=== Begin Enclosure ===
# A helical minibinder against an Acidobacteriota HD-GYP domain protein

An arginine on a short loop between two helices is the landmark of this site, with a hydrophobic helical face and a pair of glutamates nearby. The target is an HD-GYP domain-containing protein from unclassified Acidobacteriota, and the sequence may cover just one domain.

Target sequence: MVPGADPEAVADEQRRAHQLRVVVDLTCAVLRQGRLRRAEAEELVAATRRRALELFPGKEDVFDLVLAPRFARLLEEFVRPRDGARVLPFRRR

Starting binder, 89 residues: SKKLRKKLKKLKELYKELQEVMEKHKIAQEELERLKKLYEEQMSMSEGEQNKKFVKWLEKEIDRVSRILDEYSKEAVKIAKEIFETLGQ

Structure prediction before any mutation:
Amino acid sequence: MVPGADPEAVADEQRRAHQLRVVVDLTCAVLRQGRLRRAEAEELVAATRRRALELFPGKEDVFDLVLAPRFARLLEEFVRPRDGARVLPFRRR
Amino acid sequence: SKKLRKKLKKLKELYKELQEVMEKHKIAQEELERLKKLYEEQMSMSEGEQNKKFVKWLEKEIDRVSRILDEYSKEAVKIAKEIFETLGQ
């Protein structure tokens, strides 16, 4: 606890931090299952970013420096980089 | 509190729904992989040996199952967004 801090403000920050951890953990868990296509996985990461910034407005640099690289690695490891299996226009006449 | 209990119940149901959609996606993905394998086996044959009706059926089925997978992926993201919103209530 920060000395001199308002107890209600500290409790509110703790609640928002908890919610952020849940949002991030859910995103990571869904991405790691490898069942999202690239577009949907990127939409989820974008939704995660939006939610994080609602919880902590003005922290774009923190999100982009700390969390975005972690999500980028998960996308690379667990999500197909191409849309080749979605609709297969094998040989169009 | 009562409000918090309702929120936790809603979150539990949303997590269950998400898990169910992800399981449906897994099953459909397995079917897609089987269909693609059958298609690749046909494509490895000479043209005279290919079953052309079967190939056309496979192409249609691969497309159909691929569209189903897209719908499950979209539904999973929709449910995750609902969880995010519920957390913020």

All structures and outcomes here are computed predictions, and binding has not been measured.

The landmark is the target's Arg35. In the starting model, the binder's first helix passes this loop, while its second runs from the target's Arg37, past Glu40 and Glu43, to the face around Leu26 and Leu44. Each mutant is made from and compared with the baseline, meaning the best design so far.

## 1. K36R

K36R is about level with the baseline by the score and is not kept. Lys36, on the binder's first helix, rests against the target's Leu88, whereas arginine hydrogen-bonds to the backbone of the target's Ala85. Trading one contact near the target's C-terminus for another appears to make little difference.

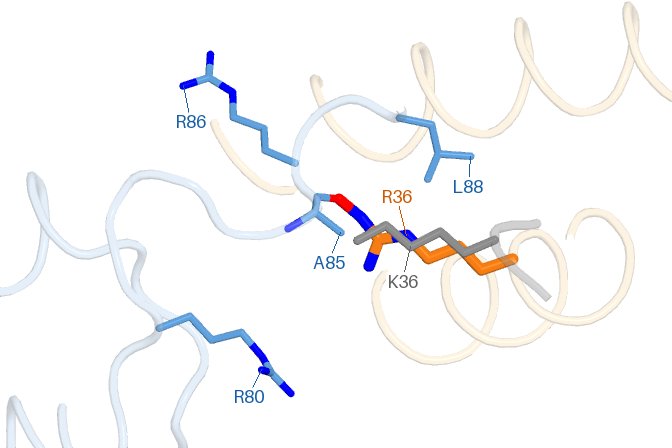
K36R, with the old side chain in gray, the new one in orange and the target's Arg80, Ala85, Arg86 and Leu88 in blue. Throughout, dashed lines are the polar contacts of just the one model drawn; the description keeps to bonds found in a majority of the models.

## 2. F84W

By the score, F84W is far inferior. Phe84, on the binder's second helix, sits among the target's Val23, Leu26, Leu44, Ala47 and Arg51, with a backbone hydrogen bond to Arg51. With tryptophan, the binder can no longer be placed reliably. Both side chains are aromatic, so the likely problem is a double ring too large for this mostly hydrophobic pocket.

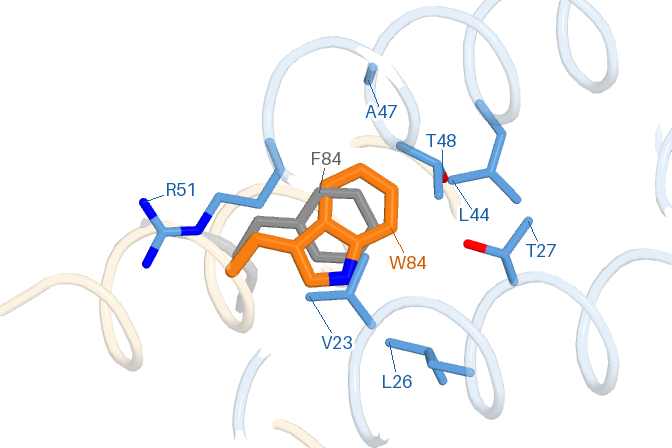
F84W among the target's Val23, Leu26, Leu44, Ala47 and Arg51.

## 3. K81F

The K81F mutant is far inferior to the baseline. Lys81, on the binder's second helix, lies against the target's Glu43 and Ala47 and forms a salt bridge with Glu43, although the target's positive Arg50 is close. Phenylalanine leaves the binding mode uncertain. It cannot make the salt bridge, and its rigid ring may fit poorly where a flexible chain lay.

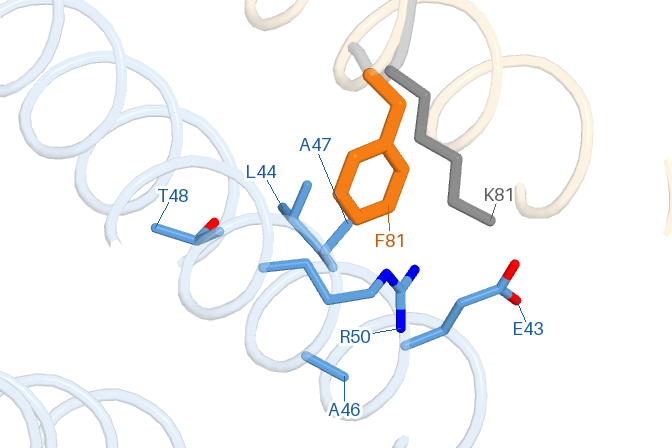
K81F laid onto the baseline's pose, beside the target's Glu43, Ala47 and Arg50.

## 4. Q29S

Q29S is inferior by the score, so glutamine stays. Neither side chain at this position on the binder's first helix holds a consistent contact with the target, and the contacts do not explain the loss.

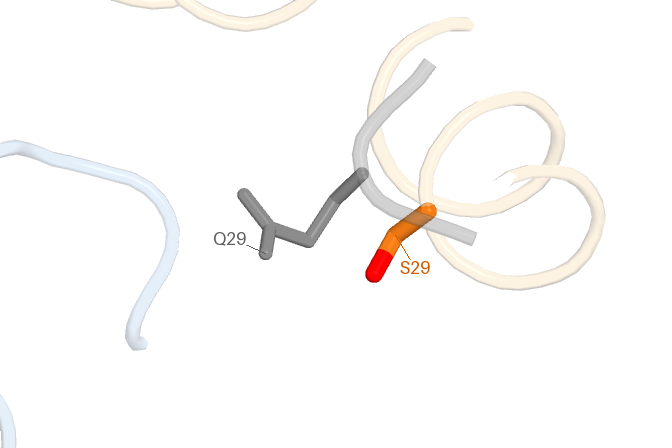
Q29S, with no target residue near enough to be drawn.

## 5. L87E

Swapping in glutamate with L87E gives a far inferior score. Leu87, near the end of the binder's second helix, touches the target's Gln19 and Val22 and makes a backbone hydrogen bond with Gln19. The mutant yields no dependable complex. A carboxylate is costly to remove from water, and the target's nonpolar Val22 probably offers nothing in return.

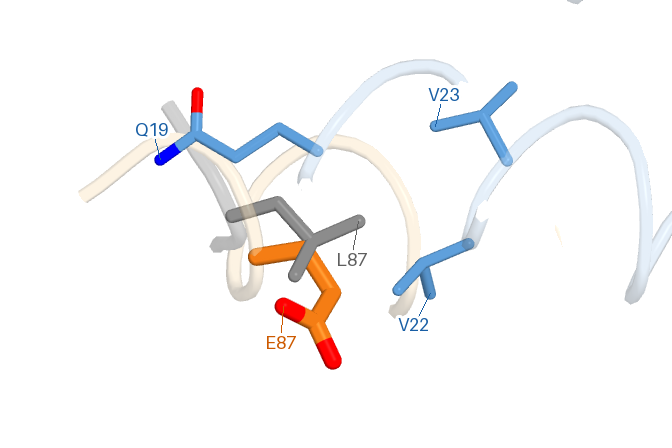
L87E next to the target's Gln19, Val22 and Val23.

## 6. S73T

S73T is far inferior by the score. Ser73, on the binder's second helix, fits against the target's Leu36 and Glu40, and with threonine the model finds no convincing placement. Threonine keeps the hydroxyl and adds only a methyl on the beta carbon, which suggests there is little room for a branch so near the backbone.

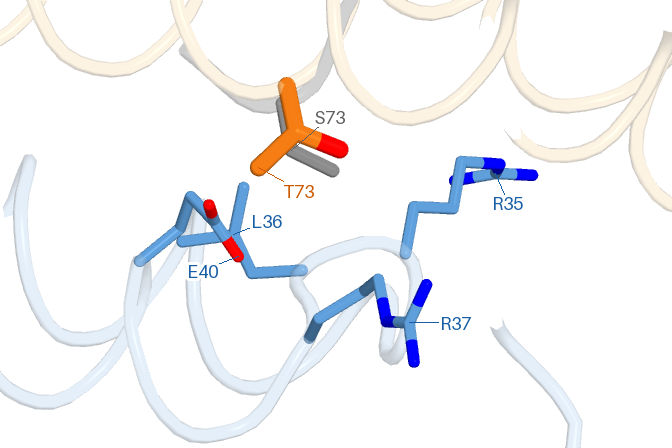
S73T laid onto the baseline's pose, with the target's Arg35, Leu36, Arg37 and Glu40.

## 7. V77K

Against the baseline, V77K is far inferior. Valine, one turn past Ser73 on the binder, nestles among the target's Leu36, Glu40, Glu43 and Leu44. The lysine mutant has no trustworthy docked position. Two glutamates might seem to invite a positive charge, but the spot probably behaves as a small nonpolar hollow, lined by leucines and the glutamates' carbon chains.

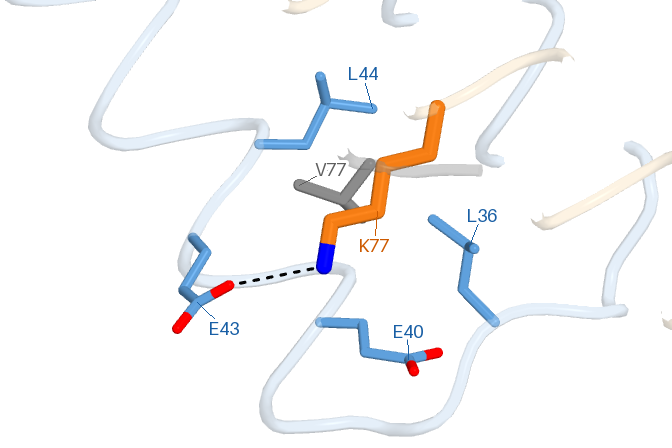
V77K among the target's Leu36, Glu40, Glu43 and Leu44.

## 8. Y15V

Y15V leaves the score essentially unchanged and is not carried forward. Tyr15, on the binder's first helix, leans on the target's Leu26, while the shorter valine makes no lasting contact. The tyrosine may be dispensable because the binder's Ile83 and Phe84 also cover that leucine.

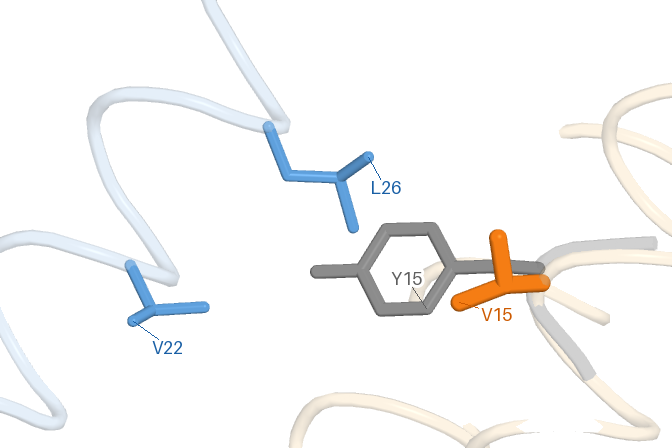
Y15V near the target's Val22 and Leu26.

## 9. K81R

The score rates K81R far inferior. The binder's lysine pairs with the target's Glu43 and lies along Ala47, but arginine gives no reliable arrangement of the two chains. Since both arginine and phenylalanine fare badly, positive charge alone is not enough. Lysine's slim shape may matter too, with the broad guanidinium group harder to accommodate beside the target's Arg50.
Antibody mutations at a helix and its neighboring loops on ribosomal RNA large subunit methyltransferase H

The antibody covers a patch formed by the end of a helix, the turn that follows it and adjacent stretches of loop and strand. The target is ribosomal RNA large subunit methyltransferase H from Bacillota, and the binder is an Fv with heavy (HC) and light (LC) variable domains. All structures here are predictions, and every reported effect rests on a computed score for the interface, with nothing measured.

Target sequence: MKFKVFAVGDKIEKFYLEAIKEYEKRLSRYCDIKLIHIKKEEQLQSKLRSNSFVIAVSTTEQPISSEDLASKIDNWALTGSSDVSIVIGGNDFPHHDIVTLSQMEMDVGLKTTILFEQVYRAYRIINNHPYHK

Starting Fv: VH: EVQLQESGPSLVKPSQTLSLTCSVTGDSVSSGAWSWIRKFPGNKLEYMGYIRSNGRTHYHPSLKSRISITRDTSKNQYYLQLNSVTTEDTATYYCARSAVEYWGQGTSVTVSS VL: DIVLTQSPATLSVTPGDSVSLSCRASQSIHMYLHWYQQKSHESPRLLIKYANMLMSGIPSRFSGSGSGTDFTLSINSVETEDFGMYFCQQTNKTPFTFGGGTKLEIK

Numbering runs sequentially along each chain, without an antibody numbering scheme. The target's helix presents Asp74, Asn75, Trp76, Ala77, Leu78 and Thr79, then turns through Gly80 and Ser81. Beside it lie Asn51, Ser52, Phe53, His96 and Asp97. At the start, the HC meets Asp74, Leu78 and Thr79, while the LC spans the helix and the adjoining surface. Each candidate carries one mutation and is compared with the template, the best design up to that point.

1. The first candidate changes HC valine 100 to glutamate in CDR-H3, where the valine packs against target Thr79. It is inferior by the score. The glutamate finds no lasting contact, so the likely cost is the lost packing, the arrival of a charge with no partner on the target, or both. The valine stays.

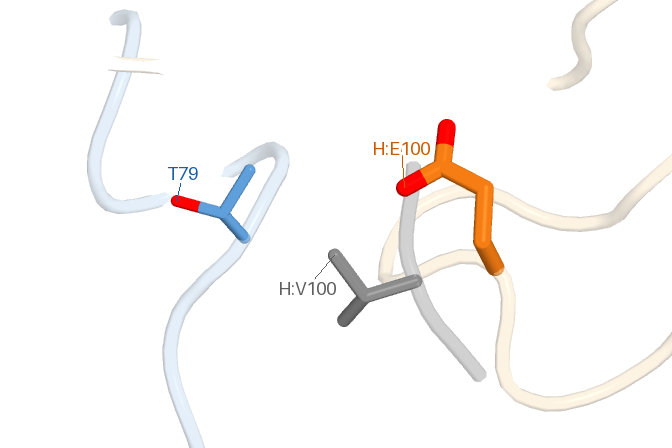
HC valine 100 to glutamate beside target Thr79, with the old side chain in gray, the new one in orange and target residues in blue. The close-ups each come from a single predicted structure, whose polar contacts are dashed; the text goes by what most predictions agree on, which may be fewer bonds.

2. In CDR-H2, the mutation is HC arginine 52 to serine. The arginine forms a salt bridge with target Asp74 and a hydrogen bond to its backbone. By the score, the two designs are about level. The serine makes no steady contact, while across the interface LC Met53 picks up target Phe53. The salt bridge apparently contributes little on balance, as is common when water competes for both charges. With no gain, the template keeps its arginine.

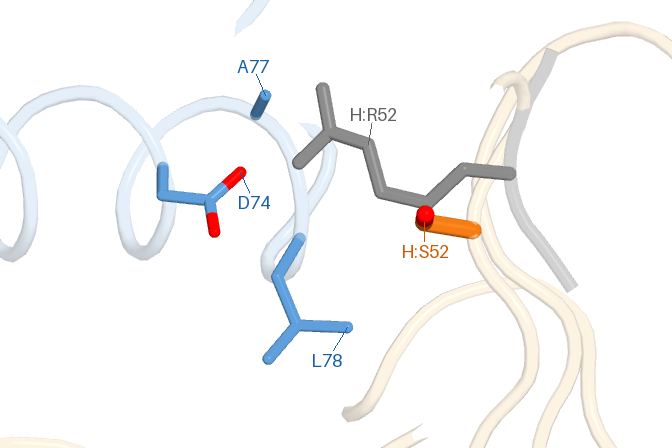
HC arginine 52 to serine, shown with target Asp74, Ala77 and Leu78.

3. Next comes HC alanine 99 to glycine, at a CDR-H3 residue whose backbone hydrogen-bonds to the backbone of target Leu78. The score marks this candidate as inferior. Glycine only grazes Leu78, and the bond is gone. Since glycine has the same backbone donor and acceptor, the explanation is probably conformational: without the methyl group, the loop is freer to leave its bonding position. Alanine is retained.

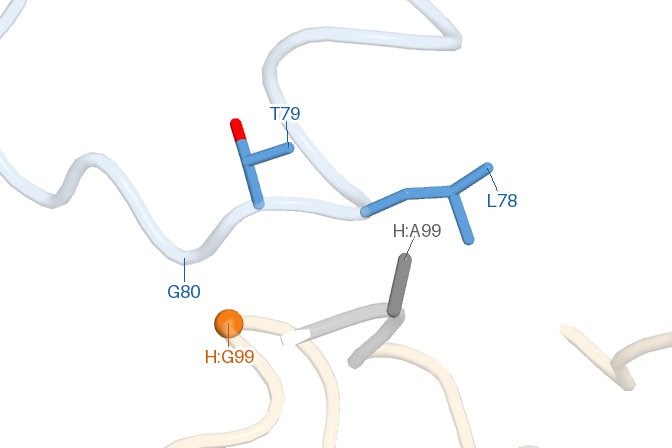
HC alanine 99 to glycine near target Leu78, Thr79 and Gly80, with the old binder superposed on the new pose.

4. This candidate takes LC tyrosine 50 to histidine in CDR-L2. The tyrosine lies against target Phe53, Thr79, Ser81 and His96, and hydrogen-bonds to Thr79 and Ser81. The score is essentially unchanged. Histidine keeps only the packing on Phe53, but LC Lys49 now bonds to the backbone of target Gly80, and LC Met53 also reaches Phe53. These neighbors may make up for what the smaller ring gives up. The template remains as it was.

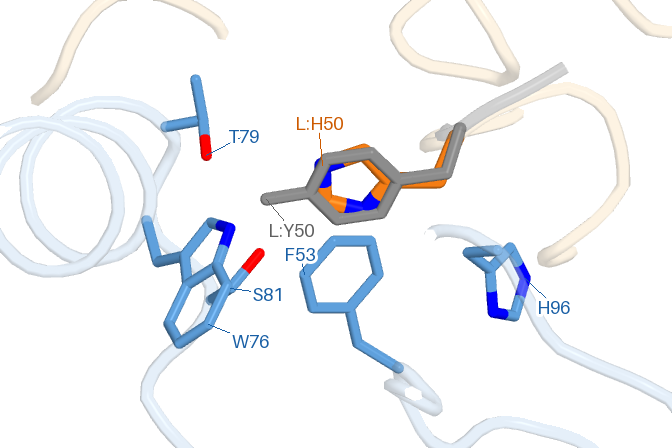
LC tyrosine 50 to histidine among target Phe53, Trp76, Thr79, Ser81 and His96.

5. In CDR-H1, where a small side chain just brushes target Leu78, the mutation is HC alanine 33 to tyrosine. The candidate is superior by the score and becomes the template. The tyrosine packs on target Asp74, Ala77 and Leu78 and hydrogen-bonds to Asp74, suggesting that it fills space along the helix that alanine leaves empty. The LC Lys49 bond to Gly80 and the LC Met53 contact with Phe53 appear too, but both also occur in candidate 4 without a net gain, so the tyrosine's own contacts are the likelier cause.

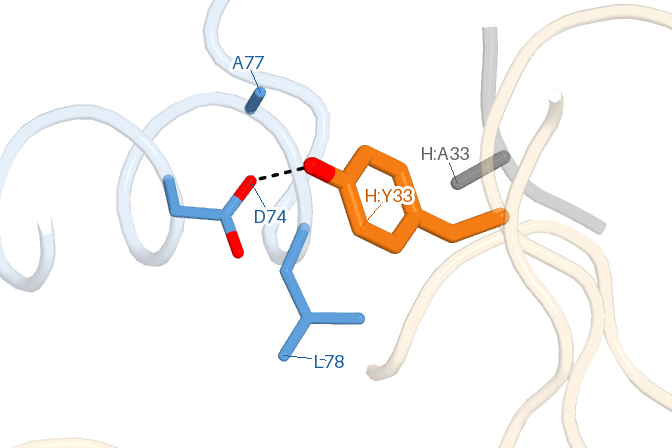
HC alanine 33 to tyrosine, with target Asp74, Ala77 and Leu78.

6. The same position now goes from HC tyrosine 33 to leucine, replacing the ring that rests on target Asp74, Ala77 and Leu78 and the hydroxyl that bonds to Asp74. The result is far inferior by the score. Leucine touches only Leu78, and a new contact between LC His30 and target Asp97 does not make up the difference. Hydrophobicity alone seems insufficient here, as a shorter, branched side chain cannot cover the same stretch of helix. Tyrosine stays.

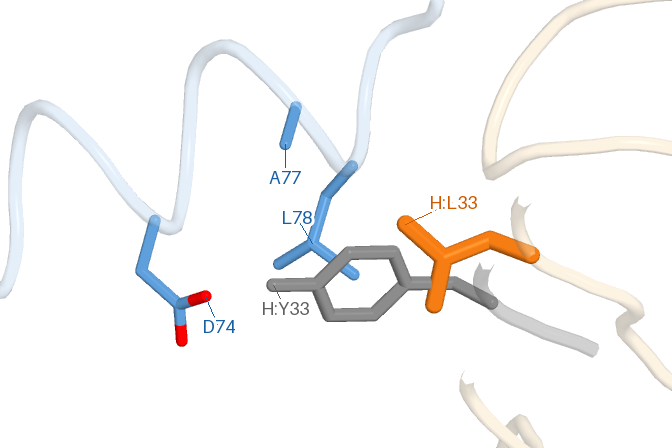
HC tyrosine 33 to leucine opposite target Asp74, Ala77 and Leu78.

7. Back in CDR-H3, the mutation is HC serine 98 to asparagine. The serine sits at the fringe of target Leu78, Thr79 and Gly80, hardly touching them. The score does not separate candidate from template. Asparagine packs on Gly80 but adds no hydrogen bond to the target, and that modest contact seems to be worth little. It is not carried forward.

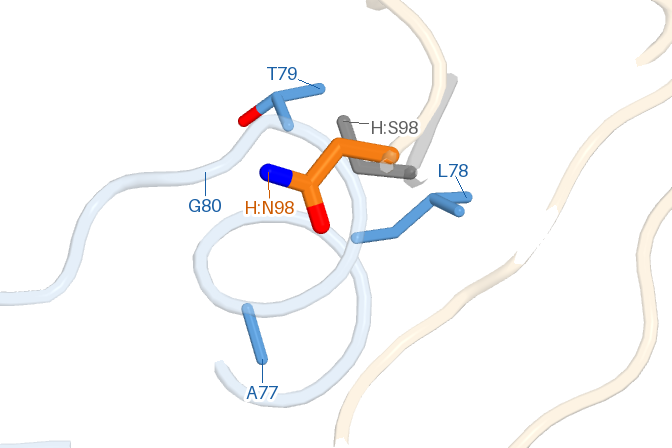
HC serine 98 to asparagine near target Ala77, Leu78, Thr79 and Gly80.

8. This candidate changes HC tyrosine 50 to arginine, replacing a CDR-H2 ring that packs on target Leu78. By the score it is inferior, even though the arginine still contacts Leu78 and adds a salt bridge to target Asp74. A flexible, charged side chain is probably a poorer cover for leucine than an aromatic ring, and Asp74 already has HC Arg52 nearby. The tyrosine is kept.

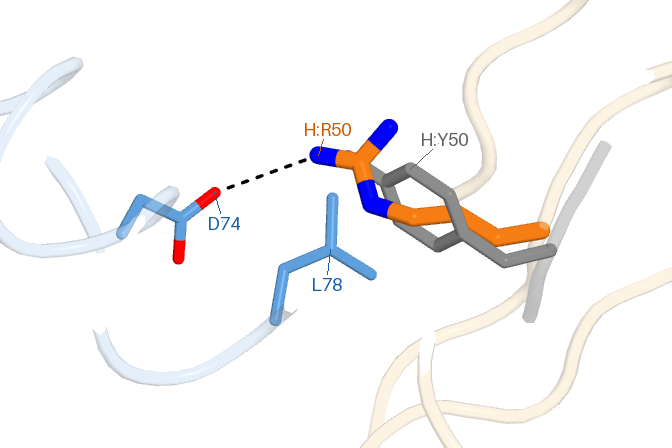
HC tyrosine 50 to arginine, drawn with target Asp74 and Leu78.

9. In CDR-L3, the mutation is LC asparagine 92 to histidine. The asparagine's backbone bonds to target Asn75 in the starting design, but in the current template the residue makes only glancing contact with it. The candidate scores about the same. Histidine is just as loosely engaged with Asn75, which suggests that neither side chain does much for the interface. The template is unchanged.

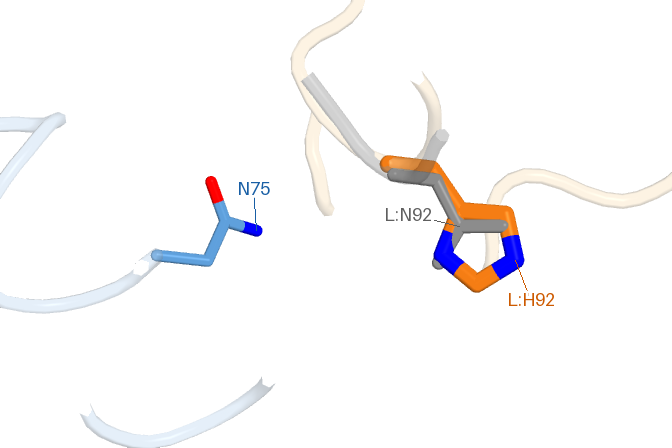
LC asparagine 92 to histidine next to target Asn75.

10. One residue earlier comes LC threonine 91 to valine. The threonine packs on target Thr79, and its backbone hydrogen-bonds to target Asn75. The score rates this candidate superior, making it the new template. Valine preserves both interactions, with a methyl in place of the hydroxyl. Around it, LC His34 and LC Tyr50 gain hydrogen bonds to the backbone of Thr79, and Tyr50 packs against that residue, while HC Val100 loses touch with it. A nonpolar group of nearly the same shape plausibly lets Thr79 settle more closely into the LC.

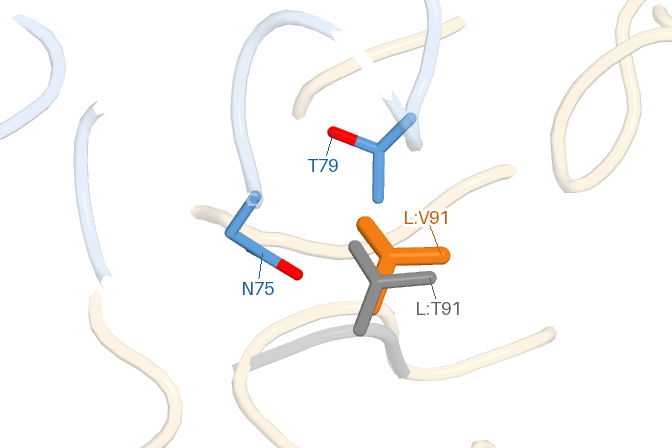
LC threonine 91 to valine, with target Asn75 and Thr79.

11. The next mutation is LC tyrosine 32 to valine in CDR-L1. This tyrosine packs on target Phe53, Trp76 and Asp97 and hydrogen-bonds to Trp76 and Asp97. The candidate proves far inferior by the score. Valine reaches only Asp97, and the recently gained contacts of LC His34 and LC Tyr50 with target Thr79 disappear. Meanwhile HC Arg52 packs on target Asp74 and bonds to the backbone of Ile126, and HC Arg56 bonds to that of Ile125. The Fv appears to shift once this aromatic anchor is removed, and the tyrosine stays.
=== End Enclosure ===
▶ _PROBLEM STATEMENT_: Find and copy each line above holding "onto".

▶ _REPLY TO THE TASK_:
K81F laid onto the baseline's pose, beside the target's Glu43, Ala47 and Arg50.
S73T laid onto the baseline's pose, with the target's Arg35, Leu36, Arg37 and Glu40.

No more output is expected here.